_How to complete this task_
Only the lines holding the string "EVQLLESGGGEVQPGGSLRLSCAASGFTIRNQYMSWYRQAPGKQREWVSVIRDDDSTFYAESVKGRFTISRDNAKNTLYLQMSSLRAEDTAVYYCVRLDVRDTDGEYRIYTYWGQGTLVTVKP" are needed; copy each of them from the data.

_Provided data_
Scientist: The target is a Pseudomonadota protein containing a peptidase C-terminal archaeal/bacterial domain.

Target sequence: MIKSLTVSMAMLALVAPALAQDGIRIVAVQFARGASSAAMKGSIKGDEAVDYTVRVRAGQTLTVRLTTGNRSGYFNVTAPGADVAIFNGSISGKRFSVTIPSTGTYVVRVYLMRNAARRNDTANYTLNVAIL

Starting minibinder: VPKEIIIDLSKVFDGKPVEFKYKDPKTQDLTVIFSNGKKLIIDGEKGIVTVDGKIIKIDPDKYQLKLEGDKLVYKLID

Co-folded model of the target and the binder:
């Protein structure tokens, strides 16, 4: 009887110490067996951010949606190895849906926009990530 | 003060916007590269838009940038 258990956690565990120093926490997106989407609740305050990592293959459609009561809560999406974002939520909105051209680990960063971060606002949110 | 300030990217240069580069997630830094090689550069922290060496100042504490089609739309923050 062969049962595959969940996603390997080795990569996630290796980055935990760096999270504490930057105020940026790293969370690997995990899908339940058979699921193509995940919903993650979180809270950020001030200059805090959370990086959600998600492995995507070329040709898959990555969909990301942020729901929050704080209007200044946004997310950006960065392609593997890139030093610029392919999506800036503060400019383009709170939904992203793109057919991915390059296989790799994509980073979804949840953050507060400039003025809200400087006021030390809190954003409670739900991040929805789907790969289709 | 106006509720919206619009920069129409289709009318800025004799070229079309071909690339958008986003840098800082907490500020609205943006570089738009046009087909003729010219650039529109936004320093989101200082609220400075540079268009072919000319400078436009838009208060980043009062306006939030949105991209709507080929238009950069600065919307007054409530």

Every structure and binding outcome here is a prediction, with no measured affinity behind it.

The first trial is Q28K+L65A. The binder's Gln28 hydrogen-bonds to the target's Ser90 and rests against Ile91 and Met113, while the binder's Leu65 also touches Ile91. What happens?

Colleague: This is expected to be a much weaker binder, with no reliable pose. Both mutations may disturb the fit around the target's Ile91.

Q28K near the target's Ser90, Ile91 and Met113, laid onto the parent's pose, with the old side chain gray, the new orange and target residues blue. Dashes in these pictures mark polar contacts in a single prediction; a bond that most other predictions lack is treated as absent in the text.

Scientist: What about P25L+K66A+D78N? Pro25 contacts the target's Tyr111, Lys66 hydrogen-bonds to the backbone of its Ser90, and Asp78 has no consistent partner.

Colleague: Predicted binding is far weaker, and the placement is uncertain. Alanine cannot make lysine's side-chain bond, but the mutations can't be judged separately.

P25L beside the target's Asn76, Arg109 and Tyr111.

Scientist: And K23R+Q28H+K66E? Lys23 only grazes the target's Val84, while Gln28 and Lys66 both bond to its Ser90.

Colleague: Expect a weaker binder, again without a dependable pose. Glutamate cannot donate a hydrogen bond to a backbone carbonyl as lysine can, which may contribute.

...

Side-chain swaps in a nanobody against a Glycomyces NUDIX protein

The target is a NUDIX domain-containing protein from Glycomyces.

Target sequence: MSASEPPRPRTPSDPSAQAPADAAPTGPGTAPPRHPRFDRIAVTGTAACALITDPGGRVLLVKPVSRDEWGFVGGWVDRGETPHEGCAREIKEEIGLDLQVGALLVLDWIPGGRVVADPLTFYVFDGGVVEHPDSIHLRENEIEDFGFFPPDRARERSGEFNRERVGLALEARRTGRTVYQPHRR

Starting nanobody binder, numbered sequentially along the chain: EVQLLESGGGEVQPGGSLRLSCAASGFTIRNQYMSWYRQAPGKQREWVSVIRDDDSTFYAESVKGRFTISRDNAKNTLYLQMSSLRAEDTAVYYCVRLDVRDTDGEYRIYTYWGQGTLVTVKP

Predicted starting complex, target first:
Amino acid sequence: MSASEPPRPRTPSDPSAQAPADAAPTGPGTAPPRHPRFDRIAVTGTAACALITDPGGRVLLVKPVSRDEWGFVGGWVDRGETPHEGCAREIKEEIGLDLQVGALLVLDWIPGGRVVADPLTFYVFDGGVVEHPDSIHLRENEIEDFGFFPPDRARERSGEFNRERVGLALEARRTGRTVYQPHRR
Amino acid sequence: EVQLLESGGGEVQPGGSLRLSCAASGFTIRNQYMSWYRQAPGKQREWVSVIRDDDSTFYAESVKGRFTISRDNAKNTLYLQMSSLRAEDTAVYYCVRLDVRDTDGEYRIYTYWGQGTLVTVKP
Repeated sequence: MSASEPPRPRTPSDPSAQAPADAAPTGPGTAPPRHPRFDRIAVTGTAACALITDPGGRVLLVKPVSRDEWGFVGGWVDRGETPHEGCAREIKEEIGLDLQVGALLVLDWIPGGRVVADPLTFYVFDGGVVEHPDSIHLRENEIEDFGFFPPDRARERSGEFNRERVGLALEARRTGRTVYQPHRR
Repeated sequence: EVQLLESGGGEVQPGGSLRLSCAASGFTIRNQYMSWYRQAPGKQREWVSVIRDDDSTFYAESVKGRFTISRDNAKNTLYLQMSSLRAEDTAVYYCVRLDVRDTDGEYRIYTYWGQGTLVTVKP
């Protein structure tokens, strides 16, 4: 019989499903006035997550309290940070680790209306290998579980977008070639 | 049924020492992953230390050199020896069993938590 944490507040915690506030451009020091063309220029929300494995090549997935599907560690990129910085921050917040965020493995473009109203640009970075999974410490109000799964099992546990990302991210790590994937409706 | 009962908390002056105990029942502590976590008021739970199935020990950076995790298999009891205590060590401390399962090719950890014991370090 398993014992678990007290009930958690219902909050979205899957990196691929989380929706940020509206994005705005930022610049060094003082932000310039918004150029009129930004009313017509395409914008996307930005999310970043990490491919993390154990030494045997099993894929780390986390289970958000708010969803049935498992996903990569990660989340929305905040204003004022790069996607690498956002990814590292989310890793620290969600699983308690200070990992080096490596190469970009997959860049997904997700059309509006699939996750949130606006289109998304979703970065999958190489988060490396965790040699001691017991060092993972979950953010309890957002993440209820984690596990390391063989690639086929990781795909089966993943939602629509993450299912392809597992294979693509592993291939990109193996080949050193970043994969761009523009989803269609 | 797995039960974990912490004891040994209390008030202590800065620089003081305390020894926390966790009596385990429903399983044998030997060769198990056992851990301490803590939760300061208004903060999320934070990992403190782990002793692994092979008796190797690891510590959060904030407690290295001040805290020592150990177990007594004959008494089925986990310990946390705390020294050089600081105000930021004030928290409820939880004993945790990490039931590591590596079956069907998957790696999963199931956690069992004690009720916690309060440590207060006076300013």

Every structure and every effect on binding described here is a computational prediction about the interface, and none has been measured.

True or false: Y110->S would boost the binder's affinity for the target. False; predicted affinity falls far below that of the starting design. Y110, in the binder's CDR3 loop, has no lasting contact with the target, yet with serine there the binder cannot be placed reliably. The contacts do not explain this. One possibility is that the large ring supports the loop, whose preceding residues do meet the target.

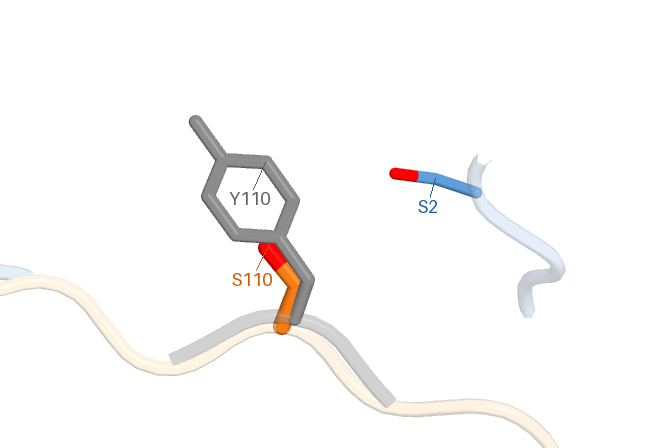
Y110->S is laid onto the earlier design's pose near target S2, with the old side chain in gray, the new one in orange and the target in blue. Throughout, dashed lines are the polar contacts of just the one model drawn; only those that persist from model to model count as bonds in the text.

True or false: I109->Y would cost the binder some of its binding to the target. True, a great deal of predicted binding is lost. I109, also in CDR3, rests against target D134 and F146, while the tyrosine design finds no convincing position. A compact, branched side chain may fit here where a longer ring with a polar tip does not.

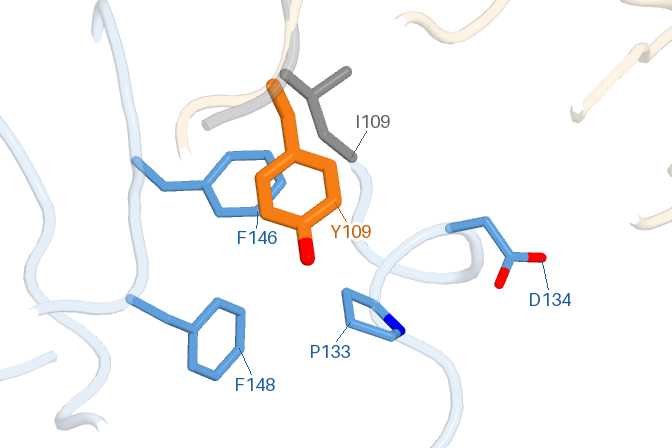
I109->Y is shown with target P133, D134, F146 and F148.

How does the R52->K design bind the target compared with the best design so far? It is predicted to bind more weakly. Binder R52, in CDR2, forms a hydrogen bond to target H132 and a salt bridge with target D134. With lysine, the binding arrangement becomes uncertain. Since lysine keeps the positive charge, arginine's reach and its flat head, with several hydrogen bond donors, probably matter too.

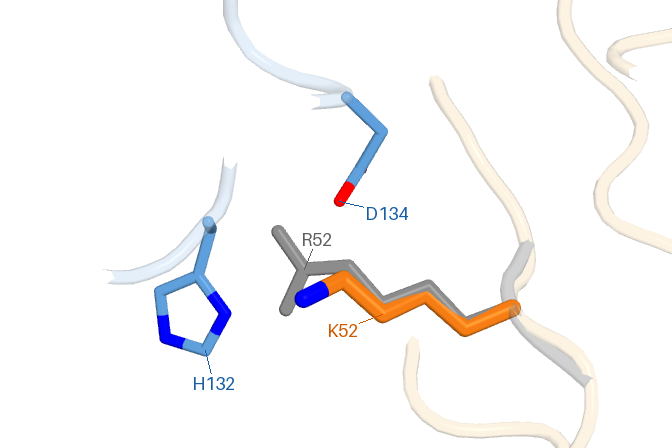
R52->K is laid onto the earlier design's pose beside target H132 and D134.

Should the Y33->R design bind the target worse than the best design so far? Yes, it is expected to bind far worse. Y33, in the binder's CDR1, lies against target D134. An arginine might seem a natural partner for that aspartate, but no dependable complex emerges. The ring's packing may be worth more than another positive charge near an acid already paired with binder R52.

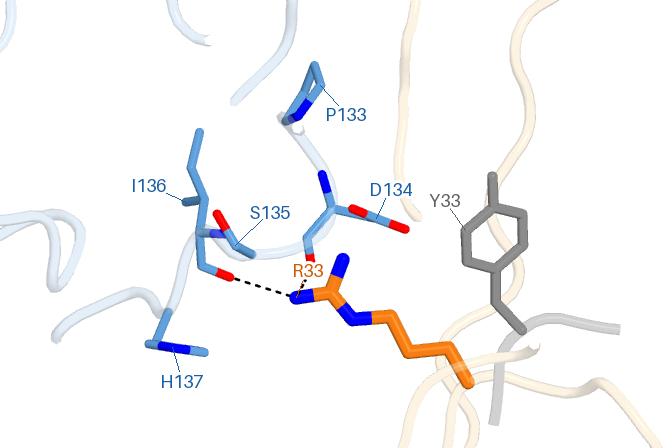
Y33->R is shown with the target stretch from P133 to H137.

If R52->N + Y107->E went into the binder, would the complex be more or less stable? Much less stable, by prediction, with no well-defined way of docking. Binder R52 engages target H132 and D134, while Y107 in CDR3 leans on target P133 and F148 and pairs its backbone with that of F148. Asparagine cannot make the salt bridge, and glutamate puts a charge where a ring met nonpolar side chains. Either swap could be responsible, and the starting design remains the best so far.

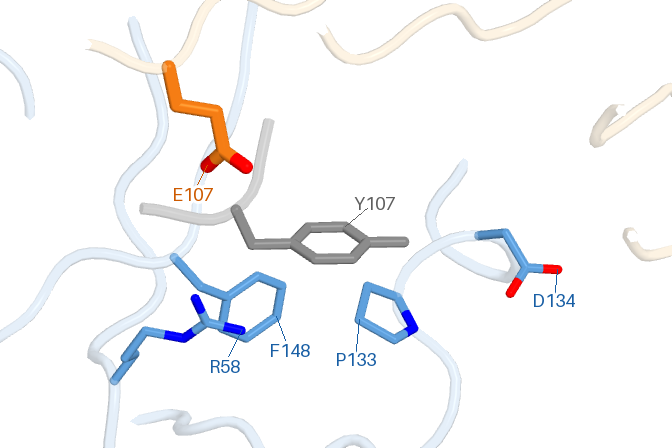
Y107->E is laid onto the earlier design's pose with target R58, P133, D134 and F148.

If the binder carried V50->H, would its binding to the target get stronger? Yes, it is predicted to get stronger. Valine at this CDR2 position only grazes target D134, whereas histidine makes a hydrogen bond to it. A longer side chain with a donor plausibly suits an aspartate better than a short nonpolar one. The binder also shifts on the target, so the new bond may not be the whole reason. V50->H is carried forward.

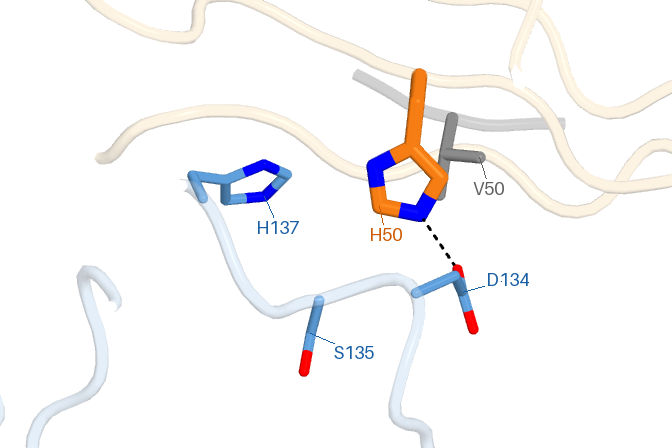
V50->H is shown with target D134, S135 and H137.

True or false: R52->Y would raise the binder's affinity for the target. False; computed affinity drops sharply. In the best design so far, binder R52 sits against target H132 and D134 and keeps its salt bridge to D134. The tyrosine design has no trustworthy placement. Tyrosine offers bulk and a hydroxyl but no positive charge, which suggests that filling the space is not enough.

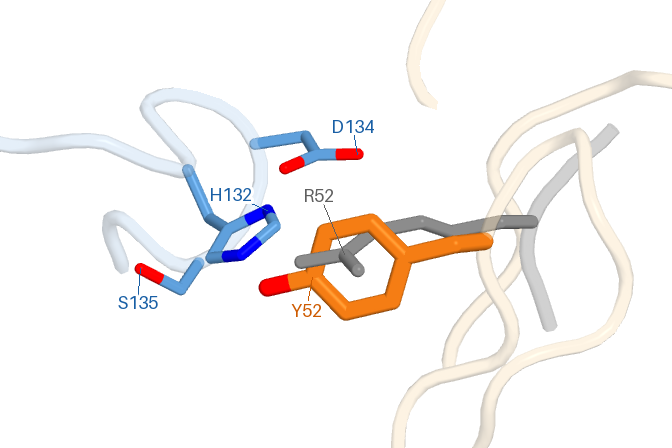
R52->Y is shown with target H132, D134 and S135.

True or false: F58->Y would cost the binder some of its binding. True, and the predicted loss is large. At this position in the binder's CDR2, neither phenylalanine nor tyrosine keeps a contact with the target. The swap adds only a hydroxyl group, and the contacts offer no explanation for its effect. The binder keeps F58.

_Expected output_
Starting nanobody binder, numbered sequentially along the chain: EVQLLESGGGEVQPGGSLRLSCAASGFTIRNQYMSWYRQAPGKQREWVSVIRDDDSTFYAESVKGRFTISRDNAKNTLYLQMSSLRAEDTAVYYCVRLDVRDTDGEYRIYTYWGQGTLVTVKP
Amino acid sequence: EVQLLESGGGEVQPGGSLRLSCAASGFTIRNQYMSWYRQAPGKQREWVSVIRDDDSTFYAESVKGRFTISRDNAKNTLYLQMSSLRAEDTAVYYCVRLDVRDTDGEYRIYTYWGQGTLVTVKP
Repeated sequence: EVQLLESGGGEVQPGGSLRLSCAASGFTIRNQYMSWYRQAPGKQREWVSVIRDDDSTFYAESVKGRFTISRDNAKNTLYLQMSSLRAEDTAVYYCVRLDVRDTDGEYRIYTYWGQGTLVTVKP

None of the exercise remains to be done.